_Work to be completed_
Please copy out every line in the records below that includes the word "likely".

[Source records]
--*--
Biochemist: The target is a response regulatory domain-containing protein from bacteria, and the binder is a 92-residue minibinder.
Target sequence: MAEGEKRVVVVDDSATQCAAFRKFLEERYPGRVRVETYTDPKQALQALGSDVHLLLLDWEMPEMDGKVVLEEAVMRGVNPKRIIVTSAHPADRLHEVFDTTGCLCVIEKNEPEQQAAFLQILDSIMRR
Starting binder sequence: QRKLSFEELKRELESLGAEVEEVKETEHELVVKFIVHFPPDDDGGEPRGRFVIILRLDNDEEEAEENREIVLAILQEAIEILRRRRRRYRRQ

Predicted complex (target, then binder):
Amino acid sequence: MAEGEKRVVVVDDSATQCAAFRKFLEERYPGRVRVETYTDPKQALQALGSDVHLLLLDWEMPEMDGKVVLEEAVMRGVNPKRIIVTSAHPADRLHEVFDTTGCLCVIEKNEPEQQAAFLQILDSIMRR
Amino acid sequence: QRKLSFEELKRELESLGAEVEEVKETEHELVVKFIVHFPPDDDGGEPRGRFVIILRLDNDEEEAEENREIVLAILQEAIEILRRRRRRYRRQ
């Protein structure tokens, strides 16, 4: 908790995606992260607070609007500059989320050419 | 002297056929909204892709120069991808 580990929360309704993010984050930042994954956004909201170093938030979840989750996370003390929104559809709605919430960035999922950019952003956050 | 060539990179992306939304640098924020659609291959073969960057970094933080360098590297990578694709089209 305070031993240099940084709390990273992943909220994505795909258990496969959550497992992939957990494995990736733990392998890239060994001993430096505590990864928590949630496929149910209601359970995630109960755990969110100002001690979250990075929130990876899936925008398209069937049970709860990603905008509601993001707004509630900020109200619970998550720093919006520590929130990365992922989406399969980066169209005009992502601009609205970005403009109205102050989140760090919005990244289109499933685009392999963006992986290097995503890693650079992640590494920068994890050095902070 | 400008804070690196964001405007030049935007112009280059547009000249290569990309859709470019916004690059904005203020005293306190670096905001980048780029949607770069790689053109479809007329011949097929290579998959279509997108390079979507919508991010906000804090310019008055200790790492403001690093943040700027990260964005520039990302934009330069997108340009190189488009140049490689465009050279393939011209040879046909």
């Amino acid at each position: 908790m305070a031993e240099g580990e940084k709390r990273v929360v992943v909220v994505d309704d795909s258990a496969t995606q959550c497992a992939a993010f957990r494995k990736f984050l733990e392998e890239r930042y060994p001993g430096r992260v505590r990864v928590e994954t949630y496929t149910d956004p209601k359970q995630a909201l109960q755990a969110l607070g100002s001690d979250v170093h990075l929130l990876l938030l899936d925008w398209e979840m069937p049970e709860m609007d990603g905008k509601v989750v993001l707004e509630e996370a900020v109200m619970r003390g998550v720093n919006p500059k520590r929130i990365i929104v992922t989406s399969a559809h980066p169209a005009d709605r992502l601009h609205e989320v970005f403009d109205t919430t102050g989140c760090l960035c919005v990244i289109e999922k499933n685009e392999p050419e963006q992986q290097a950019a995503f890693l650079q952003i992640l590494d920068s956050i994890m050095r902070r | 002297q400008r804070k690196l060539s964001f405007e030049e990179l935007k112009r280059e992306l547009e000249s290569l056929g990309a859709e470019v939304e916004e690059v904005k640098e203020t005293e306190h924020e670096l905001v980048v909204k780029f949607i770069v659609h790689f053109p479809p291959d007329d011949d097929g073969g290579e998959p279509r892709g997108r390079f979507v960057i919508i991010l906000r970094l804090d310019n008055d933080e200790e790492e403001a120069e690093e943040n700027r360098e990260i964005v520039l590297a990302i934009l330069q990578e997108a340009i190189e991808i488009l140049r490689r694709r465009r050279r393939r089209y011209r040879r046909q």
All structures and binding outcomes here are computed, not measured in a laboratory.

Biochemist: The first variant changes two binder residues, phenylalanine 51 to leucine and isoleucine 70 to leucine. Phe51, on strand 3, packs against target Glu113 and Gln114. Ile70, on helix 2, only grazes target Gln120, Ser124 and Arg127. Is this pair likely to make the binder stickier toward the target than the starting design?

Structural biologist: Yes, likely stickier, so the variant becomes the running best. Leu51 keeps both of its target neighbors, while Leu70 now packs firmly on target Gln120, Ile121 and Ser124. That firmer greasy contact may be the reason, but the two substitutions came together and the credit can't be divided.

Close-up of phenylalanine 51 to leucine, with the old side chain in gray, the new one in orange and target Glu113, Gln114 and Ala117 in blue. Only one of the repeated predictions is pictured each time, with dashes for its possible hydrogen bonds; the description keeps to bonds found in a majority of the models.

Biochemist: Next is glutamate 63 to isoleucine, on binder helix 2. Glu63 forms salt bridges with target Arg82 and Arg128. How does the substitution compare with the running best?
--*--
_Answer for this exercise_
Biochemist: The first variant changes two binder residues, phenylalanine 51 to leucine and isoleucine 70 to leucine. Phe51, on strand 3, packs against target Glu113 and Gln114. Ile70, on helix 2, only grazes target Gln120, Ser124 and Arg127. Is this pair likely to make the binder stickier toward the target than the starting design?
Structural biologist: Yes, likely stickier, so the variant becomes the running best. Leu51 keeps both of its target neighbors, while Leu70 now packs firmly on target Gln120, Ile121 and Ser124. That firmer greasy contact may be the reason, but the two substitutions came together and the credit can't be divided.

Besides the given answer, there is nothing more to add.